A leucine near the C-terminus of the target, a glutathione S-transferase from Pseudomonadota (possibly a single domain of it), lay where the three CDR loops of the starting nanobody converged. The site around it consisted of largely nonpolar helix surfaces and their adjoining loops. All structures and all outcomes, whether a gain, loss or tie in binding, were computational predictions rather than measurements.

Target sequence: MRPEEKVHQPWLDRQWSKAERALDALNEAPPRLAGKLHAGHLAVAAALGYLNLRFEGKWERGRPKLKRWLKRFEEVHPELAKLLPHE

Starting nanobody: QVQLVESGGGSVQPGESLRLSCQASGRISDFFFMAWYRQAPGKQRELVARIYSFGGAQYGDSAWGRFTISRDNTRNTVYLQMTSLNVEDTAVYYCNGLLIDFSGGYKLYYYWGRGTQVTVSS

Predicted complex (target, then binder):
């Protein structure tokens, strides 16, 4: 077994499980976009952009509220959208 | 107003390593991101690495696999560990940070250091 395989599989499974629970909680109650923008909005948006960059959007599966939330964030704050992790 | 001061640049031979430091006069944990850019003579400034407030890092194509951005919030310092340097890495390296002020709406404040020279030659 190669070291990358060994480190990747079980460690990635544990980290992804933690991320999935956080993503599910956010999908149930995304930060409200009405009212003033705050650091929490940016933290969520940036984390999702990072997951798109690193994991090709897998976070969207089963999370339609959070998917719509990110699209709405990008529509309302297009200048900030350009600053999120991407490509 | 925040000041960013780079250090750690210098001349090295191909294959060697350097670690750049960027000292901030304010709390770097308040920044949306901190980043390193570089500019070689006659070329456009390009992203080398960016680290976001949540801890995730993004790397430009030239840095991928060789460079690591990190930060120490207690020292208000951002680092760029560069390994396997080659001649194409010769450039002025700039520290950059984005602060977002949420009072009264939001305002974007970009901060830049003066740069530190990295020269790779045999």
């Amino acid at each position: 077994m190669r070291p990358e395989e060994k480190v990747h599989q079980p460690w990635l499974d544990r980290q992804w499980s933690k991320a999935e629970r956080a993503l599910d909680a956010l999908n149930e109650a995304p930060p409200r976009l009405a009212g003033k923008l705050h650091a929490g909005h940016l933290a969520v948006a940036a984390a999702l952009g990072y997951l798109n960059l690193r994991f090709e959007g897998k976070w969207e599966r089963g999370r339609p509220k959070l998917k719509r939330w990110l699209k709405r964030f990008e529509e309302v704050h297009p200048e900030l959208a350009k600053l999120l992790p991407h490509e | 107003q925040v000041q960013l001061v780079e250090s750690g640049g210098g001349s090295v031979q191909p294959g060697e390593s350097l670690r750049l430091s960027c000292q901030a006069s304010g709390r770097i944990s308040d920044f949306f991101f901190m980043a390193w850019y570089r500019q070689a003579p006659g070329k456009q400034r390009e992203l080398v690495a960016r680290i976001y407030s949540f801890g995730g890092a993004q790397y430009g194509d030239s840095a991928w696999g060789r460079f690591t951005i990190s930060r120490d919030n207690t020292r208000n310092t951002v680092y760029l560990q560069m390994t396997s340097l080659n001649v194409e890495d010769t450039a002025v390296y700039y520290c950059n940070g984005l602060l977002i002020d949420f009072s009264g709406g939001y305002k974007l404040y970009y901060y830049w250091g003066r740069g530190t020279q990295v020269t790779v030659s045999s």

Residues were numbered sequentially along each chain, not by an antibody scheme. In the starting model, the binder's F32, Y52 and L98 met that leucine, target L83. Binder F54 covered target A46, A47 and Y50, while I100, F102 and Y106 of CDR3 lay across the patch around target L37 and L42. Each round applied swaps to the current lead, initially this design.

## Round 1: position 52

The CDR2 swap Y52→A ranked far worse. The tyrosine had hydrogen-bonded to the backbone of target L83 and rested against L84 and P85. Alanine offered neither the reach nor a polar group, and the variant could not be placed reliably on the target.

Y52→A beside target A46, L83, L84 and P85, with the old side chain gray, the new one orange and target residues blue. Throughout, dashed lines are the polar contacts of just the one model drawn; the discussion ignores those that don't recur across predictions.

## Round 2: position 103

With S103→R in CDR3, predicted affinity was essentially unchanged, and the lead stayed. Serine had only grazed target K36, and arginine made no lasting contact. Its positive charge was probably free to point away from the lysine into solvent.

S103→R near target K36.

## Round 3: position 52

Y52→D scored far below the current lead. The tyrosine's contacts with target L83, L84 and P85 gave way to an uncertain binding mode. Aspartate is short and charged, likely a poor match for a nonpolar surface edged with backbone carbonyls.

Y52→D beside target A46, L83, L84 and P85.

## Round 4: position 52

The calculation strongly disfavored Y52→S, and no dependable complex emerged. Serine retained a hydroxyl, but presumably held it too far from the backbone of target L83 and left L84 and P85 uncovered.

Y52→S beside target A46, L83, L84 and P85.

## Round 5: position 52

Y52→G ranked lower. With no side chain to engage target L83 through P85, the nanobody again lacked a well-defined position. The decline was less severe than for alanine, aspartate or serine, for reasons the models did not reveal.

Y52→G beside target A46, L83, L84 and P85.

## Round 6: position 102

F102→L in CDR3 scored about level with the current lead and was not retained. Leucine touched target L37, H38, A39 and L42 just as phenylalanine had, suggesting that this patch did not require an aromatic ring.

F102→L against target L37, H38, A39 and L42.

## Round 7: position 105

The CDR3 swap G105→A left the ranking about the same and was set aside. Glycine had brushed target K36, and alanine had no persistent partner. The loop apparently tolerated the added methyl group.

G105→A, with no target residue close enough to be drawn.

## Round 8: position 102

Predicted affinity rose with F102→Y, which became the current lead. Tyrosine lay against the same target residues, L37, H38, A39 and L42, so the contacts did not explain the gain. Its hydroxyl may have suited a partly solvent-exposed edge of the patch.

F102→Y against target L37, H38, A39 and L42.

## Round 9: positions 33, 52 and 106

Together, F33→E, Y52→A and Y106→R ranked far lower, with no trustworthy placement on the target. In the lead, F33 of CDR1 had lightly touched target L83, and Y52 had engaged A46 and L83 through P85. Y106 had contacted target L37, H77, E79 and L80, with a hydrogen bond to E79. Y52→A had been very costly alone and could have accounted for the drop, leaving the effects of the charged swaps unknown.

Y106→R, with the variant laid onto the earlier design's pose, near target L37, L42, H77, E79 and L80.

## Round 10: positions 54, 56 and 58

════

Only the lines above from the one with "With S103→R in" up to and including the one with "## Round 3: position 52" should be repeated, exactly as written.

With S103→R in CDR3, predicted affinity was essentially unchanged, and the lead stayed. Serine had only grazed target K36, and arginine made no lasting contact. Its positive charge was probably free to point away from the lysine into solvent.

S103→R near target K36.

## Round 3: position 52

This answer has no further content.